The key to an SEO optimized domain name is to find words that describe what your site is all about. You need to restrict your word choices to nouns, verbs and adjectives. Avoid prepositions, articles and linking words such as but, then, if, so etc. Then combine your word choices without hyphens.
Before I set up Just Publishing Advice, I used my personal website and blog for many years. It was okay, but I didn’t get a lot of traffic because very few people searched for me by name. Primarily, because they didn’t know my name of course. Then, a couple of years ago I read an article about SEO optimised domain names. One line from that article is still stuck in my head.
“Your domain name should tell people what you do and how it can help them.”
When I looked at the hundreds of blog posts I had written, they were mostly about writing, grammar, books and blogging. I was a bit slow because it took me two weeks for the penny to drop that I was writing about publishing. Now, two years after choosing my new domain name and redirecting my old blog to it, my traffic had shot up from a handful to 1,000’s of site visits per day.
Before the site name change, I hardly ever ranked higher than 100 on Google. But now searches and questions for publishing advice rank at number one, or at worst, directly after paid google ads.

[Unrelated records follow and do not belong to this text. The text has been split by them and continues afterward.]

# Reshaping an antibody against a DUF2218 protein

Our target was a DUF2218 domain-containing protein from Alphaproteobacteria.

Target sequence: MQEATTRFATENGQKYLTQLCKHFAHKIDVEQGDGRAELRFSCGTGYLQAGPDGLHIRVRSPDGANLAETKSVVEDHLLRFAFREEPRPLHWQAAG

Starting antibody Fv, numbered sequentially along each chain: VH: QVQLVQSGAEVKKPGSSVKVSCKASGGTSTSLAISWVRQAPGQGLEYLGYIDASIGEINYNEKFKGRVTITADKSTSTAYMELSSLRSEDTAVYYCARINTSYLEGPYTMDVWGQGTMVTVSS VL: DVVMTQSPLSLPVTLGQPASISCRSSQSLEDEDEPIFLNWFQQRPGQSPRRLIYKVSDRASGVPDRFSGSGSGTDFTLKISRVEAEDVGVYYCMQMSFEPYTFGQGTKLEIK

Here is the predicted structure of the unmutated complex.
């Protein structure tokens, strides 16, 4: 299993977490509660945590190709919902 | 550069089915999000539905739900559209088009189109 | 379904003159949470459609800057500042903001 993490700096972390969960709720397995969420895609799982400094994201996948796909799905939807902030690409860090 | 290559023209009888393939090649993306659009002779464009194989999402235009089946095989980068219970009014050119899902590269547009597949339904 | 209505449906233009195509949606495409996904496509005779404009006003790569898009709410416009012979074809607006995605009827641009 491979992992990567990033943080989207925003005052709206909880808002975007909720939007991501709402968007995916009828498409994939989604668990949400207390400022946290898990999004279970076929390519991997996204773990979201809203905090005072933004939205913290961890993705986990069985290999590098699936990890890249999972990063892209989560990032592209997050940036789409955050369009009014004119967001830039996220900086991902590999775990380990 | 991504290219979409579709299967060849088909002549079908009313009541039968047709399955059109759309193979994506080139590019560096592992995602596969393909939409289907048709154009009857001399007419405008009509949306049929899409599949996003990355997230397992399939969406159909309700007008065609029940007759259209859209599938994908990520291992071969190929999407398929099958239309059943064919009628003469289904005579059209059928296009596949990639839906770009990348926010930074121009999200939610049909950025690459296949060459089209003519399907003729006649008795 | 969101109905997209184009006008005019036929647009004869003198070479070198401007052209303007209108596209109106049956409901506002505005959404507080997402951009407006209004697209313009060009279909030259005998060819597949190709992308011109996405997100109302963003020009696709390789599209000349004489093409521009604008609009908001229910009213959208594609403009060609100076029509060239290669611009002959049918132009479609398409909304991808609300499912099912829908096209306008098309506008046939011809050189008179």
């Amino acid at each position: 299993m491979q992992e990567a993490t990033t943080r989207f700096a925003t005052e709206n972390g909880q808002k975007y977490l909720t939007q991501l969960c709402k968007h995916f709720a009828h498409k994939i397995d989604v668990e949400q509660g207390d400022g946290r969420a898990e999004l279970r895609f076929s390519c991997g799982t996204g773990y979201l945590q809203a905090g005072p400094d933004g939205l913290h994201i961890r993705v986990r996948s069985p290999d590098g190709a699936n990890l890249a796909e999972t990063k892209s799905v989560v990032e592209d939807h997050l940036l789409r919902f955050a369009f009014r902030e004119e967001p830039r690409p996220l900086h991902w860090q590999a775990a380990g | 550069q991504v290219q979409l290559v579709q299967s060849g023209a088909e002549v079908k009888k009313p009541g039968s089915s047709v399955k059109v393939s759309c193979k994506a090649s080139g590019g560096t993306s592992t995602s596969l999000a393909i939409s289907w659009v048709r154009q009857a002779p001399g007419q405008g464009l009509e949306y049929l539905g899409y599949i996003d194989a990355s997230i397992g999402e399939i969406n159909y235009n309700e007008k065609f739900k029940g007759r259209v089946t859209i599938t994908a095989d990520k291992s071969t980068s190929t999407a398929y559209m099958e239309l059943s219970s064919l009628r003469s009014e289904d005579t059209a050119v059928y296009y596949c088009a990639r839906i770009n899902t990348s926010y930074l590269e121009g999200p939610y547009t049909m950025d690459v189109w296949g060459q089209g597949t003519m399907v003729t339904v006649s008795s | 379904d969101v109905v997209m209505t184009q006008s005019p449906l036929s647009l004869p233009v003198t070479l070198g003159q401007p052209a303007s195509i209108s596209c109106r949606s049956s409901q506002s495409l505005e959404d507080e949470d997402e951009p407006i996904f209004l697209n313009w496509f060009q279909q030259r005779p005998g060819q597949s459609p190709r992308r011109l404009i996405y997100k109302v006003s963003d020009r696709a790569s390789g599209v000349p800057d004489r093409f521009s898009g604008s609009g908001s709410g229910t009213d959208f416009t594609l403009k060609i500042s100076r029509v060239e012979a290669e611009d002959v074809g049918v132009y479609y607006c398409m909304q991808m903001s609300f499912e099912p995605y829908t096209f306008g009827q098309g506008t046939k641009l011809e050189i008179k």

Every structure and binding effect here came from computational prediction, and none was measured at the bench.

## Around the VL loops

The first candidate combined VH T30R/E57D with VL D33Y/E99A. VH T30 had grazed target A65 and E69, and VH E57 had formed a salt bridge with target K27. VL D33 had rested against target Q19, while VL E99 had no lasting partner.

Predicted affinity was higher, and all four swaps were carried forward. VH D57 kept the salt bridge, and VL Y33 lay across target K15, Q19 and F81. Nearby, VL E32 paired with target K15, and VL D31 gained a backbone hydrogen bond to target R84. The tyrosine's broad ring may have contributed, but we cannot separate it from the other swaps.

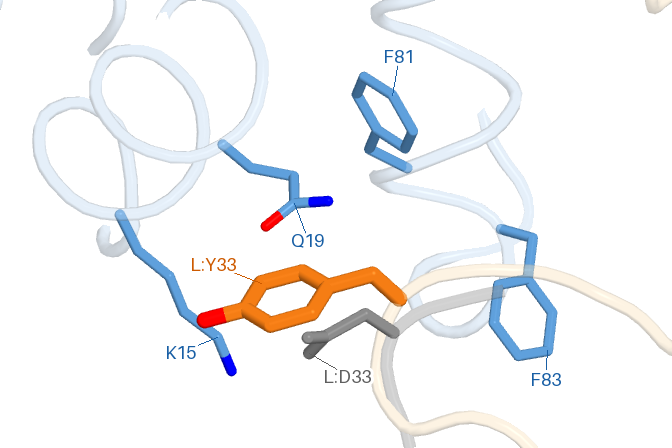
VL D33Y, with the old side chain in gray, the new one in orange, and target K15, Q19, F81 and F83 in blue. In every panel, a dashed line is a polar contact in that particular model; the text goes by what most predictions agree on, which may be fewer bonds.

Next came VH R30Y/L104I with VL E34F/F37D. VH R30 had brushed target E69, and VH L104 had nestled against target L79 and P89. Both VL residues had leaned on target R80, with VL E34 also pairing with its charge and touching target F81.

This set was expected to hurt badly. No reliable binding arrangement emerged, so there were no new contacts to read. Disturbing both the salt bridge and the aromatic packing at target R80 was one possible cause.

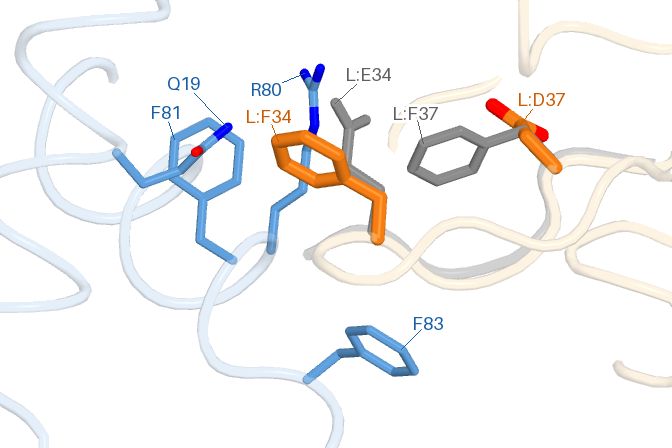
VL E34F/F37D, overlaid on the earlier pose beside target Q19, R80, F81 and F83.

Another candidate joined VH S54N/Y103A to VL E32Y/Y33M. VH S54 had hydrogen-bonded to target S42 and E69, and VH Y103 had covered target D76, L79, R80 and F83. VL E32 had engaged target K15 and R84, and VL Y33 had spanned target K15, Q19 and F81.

How can an SEO optimized name work for a new site for an author?
The key ingredient of success is to laser focus down onto what you do, and how that can connect with people. Let’s say you write romance. Look for ways to express that with a compound noun or adjective-noun. A thesaurus can really help. I recall that some time ago, a post ranked very high on one of our sites with the keyword japaneselovestory.

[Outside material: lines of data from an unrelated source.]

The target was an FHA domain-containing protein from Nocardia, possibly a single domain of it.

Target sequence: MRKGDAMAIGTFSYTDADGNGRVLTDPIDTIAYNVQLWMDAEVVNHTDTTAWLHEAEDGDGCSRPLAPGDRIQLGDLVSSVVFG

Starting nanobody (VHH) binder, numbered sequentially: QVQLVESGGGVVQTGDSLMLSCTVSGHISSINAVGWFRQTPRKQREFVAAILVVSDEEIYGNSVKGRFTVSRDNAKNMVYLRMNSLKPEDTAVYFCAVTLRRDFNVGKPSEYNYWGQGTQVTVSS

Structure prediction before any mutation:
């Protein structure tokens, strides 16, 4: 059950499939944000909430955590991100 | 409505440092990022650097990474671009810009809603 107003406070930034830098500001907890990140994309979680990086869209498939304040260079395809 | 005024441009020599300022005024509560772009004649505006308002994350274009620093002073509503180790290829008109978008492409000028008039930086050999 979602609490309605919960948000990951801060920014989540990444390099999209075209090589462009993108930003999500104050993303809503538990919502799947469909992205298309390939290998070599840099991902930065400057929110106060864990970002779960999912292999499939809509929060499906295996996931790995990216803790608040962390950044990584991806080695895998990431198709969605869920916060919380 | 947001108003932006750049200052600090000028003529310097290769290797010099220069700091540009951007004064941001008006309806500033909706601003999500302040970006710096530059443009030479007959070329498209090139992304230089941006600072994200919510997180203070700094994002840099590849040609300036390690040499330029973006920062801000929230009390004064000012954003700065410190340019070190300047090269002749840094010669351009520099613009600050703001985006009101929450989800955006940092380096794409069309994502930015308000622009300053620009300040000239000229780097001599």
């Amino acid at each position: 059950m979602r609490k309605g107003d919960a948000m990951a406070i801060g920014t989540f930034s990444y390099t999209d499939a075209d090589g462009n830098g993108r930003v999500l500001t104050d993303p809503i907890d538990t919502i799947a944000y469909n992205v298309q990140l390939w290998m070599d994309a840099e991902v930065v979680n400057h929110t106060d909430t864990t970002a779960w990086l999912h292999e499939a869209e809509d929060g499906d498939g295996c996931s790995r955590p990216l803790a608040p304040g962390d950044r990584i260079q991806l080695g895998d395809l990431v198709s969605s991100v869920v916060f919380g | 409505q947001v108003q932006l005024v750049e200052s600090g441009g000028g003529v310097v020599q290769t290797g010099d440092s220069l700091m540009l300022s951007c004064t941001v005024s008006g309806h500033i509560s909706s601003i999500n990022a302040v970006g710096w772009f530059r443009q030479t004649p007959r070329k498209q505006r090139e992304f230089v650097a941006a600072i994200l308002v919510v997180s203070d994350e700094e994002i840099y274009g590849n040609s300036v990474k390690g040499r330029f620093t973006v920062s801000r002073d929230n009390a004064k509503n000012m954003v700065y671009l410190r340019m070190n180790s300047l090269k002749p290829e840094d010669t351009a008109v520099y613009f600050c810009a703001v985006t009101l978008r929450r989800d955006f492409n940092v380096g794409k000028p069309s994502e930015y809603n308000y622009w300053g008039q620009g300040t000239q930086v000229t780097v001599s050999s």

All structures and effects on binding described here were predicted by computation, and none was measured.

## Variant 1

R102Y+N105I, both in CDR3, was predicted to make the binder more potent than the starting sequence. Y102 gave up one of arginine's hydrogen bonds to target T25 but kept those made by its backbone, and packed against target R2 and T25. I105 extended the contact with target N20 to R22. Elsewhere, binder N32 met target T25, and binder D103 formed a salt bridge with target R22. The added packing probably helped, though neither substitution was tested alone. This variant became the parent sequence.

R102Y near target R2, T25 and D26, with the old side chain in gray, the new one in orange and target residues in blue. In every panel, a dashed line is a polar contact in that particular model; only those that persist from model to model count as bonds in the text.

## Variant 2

A quick bit of SEO research gave me these suggestions for a romance site.
yourfantasylove – bodicerippingtales – hotpassionateaffairs – courtshiptolove
While the above are not guaranteed winners, you can get an idea about how you can build a keyword rich domain name that will attract much more traffic than a personal or branded name.

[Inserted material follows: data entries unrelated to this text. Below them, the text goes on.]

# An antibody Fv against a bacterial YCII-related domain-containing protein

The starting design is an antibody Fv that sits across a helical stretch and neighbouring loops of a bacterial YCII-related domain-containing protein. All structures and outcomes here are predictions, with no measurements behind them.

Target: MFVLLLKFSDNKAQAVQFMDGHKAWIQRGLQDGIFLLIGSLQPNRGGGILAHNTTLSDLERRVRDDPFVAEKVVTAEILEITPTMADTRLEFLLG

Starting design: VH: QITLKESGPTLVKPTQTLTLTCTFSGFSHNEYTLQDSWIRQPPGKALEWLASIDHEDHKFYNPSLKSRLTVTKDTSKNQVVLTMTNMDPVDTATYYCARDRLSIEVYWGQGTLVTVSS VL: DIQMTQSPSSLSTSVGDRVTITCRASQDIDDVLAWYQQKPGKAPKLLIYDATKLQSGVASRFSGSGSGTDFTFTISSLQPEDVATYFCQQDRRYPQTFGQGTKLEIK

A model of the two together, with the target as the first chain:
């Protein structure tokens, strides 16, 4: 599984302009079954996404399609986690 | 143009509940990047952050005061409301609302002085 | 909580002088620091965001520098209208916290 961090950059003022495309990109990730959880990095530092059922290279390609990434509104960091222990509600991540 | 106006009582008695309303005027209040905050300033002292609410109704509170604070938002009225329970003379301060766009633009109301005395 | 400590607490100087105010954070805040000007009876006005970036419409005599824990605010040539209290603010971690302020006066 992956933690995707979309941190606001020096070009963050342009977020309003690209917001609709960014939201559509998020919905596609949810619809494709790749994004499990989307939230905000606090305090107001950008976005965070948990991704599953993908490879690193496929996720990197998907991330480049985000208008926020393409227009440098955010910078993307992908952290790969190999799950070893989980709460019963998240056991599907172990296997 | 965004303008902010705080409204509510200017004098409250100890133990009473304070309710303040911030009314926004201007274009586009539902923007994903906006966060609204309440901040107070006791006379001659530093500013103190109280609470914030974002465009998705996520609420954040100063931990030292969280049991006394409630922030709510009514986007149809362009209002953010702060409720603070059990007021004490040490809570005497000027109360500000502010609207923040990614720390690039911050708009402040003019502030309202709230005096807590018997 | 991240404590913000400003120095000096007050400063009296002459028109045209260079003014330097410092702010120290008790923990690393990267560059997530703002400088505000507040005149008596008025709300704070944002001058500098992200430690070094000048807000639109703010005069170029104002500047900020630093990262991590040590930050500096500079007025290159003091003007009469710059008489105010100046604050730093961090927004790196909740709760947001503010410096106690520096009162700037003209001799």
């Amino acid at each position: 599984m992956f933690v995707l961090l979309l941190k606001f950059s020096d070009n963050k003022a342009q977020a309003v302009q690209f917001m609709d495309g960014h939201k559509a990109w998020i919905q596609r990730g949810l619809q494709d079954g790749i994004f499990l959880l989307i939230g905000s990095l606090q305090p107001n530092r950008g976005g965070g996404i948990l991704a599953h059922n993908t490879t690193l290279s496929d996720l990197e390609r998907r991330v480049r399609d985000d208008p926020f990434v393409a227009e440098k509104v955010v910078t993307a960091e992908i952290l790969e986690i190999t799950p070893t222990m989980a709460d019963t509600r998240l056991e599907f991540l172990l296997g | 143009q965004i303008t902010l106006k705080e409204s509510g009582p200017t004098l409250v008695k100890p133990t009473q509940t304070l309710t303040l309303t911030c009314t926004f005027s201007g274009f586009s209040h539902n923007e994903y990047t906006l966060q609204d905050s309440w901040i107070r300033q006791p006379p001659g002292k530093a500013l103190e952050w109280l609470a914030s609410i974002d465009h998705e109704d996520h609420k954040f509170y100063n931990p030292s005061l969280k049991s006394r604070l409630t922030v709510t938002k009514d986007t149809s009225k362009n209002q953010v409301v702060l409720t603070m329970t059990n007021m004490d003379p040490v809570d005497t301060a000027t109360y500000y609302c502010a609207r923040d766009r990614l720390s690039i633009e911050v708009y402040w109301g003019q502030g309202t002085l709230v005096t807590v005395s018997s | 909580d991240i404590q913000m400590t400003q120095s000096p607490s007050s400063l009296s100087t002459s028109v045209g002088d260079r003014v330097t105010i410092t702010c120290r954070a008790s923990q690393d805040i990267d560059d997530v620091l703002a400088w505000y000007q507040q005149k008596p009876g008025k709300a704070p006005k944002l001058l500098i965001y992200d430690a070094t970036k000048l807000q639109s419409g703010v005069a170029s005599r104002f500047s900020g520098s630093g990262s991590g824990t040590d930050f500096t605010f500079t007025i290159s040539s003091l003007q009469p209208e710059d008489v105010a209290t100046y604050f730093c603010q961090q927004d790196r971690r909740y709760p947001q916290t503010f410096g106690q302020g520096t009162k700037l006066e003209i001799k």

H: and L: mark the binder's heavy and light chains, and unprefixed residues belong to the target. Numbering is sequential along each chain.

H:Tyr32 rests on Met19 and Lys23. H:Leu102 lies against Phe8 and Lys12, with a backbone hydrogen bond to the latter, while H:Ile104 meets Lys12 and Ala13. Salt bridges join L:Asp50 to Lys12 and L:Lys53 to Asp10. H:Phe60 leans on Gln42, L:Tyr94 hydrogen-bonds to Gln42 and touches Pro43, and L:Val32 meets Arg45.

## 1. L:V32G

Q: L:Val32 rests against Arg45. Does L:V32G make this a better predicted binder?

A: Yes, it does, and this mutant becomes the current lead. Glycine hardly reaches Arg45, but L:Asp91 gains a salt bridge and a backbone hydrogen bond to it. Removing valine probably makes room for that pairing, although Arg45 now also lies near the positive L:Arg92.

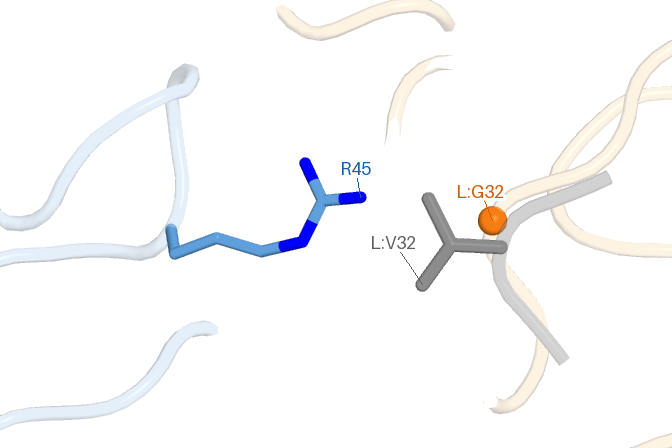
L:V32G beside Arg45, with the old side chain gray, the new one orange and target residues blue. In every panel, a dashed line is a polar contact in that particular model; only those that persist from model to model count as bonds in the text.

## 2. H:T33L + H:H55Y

Branded domain names can work but only in the long-term
If you want to use your brand name, perhaps in the case that you have set yourself up as a publisher, or you offer a service, then it can work. But it relies heavily on building name recognition. You need to concentrate on writing a lot of blog posts on your own and external sites and building backlinks. You need to write and post often enough for people to remember your brand name and then use it is a search. Social media is a great tool to further your brand recognition.
All this will, of course, take quite some time to happen. But it can be done if you work hard and are very patient. Our sister site Whizbuzz Books now gains its traffic from name recognition in online searches. But not all searches result in a direct link to its site. External articles are very often the traffic drivers as you can see in the image below.
Online searches for branded domains usually return fewer results than SEO optimized due to less competition for keywords. But, these are all still number one results on Google search.
Summary
If you are about to start a new website, slow down and do your research before jumping in and buying just any domain name. Especially a name with hyphens. Most author sites I visit have domain names that do not work well in getting search engine traffic. Author names or book names take a long time if ever to gain public name recognition. It is far better to concentrate on finding a keyword rich domain name to help you attract more readers.
Remember the advice I gave earlier.
“Your domain name should tell people what you do and how it can help them.”
So yours should tell people that you write books and you can help them find reading enjoyment.
The more people you can attract to your site, the more chance you have of selling books. If you already have a website and you are not getting the amount of traffic you would like, you can always change your domain name. It requires a little technical ability though. You need to install a permanent 301 redirect on your web server from your old name to your new name, and for every individual page on your site. If you are not sure how to do it, check with your hosting provider.